Stablecoin Issuer Circle Cancels Plan to Go Public

The firm ends SPAC deal under which it would have become a listed company.

AccessTimeIconDec 5, 2022 at 1:11 p.m. UTC
Updated May 9, 2023 at 4:04 a.m. UTC

Circle, the company behind stablecoin USDC, has terminated its agreement with special-purpose acquisition company Concord Acquisition Corp., thereby stepping back from its plan to go public.

The firm said on Monday that the board of both companies approved the move.

The stablecoin issuer had announced plans to go public in July 2021, with a valuation of $4.5 billion. The valuation was later doubled when the firms amended their terms in February.

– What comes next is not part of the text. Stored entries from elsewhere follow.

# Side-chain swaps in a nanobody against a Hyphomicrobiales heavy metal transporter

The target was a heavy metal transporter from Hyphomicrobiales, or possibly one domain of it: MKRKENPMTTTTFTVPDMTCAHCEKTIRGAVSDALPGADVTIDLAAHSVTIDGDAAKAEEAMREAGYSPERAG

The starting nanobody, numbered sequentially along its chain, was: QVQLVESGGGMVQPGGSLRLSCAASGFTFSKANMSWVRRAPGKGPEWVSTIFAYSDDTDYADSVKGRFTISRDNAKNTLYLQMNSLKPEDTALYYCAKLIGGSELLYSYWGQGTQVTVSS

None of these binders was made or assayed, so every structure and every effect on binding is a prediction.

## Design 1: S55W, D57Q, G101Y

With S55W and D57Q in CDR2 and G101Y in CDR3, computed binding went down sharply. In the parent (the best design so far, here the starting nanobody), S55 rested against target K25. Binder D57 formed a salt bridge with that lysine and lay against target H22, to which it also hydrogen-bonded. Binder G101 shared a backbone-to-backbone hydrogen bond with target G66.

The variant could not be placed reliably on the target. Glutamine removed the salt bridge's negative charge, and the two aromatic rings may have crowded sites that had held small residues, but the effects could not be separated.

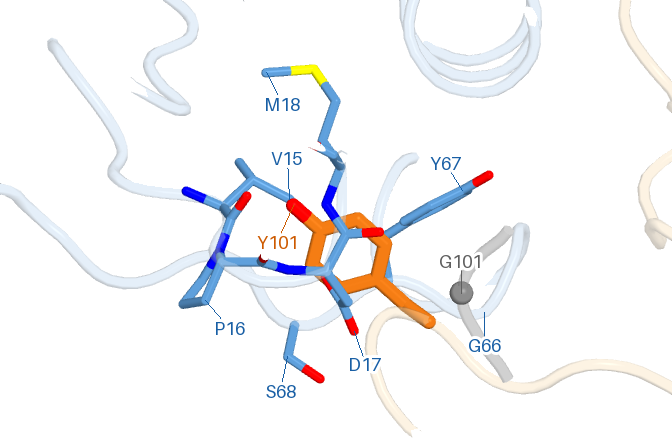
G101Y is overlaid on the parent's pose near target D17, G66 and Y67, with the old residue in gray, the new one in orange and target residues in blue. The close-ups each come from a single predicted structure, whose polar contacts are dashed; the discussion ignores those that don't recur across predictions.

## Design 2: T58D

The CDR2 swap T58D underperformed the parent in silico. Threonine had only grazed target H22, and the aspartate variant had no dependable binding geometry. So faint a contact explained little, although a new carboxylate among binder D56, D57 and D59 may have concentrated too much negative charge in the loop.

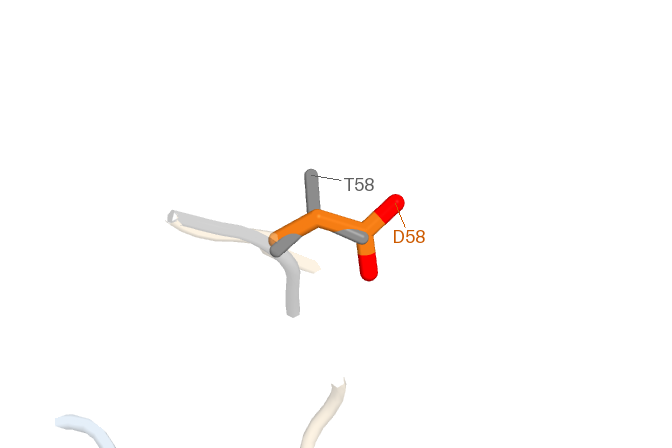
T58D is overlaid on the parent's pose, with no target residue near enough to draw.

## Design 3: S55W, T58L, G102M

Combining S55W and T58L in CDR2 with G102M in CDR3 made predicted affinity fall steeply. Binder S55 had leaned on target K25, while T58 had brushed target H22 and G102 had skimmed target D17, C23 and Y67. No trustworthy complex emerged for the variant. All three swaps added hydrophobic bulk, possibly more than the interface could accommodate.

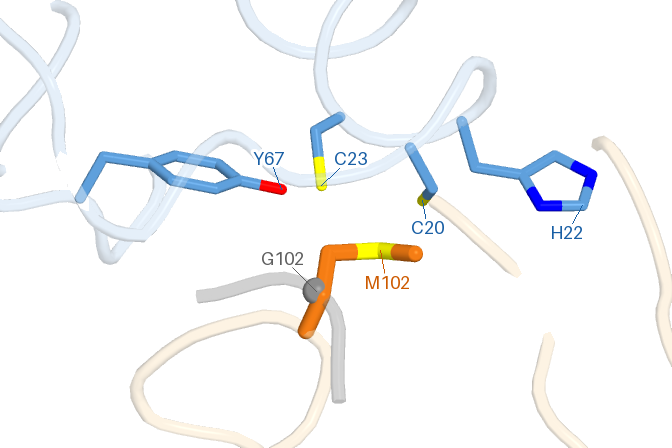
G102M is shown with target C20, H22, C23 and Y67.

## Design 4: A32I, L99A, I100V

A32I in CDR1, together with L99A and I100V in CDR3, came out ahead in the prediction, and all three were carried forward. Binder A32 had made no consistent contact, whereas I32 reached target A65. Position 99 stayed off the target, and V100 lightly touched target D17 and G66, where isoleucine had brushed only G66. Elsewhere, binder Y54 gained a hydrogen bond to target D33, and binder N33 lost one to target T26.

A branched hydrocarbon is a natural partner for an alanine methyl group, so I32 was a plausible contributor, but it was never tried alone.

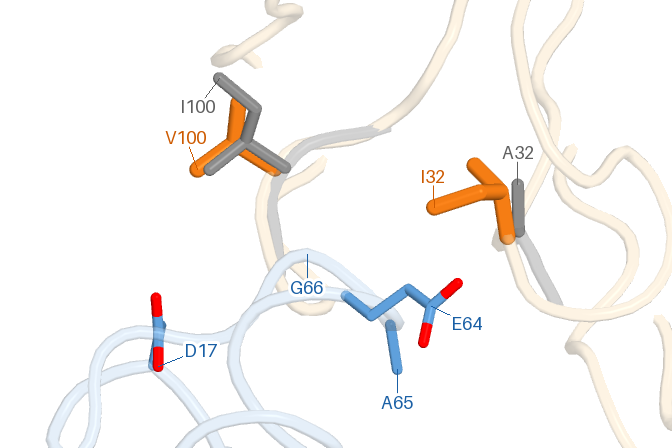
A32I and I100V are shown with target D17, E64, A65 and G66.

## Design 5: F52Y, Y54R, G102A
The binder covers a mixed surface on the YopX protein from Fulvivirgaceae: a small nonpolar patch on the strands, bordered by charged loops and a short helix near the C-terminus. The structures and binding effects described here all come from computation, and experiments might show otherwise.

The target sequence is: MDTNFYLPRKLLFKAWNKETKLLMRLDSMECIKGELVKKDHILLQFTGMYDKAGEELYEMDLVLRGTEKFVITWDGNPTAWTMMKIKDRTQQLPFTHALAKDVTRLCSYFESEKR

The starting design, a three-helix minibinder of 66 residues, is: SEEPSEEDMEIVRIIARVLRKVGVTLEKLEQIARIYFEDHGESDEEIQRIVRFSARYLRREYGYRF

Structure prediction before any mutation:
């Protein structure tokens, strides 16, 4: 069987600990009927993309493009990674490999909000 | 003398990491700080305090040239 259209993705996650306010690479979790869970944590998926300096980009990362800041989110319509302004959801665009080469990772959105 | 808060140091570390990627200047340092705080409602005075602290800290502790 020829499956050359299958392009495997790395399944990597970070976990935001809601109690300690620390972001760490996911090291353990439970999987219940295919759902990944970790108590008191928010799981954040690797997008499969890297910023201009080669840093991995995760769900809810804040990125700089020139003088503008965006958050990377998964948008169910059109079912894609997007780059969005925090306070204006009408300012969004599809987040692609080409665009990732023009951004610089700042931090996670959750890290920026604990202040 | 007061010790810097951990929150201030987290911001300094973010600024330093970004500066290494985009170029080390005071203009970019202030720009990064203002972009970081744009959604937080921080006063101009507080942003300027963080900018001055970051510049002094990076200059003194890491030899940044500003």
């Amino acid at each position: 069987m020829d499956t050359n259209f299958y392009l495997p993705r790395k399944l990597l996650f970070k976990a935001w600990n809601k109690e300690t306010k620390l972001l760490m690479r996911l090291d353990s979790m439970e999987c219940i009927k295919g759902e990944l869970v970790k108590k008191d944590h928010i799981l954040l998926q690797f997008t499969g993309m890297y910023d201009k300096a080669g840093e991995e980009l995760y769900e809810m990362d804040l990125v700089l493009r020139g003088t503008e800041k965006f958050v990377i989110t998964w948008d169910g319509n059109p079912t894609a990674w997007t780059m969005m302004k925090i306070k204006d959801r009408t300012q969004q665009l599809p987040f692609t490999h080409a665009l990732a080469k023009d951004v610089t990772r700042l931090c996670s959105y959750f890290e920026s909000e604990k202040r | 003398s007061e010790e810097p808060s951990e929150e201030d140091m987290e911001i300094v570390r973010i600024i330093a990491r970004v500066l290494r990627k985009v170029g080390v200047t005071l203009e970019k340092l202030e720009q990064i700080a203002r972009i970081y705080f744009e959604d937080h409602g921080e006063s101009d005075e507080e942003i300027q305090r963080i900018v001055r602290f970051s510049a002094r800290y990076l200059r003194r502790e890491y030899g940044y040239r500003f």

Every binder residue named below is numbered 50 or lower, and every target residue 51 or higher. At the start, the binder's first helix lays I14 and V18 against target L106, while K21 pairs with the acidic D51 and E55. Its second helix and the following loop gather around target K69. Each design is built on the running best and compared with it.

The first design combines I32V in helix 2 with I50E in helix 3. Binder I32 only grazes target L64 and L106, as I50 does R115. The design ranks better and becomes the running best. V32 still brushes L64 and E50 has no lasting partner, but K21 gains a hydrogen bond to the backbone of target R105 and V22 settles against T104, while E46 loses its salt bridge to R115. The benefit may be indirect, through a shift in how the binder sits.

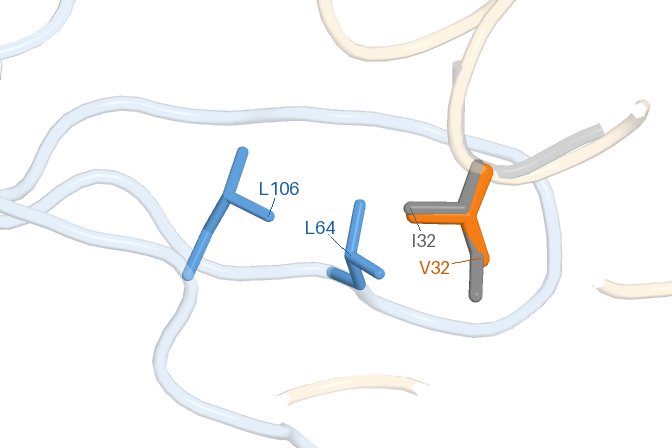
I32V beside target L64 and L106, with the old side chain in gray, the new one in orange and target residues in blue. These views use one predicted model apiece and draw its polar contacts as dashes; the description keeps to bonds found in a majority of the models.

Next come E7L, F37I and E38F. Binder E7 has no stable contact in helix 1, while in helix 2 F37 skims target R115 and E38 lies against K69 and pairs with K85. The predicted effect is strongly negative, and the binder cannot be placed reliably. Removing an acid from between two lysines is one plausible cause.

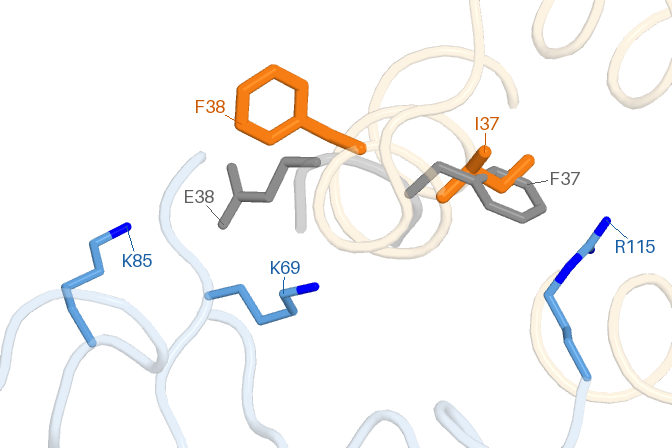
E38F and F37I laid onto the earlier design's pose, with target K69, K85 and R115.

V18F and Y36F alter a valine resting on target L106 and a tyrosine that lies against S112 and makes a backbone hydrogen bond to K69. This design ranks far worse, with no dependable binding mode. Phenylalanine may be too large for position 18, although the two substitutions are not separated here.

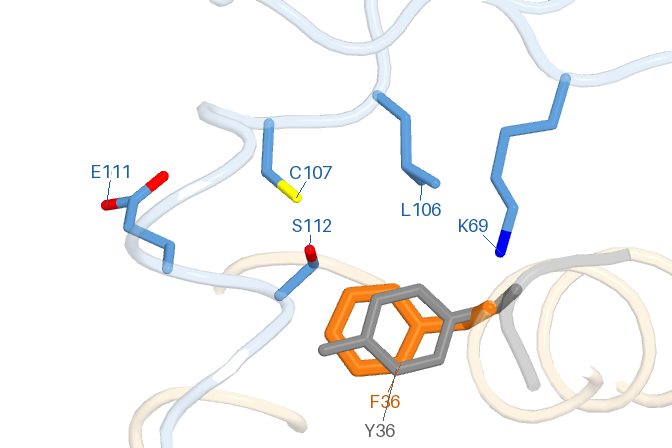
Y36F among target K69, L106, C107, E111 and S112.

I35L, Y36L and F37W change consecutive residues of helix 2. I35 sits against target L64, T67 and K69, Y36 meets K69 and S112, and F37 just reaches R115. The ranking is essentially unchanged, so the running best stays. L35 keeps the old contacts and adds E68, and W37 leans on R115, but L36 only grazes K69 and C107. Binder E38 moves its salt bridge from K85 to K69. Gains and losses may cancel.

In a Twitter post, Circle CEO Jeremy Allaire said his firm didn't complete the U.S. Securities and Exchange Commission's "qualification in time."

"I believe that the SEC has been rigorous and thorough in understanding our business and many novel aspects of this industry," Allaire added. "This kind of review is necessary to ultimately provide trust, transparency and accountability for major companies in crypto."

The firm also said that it turned profitable in the third quarter of this year and ended the quarter with almost $400 million in unrestricted cash.

The termination follows similar high-profile crypto firms cancelling plans to go public via a SPAC, such as trading platform eToro in July and bitcoin miner PrimeBlock in August.

SPACs have became a common means of companies going public in recent years, with the SEC reporting in March that they accounted for half of all initial public offerings in 2020-21.

In March, the SEC said it would propose “specialized disclosure requirements with respect to, among other things, compensation paid to sponsors, conflicts of interest, dilution and the fairness of these business combination transactions," in a sign that such listings would be subjected to greater regulatory scrutiny.

UPDATE (Dec. 5, 13:44 UTC): Adds additional background information.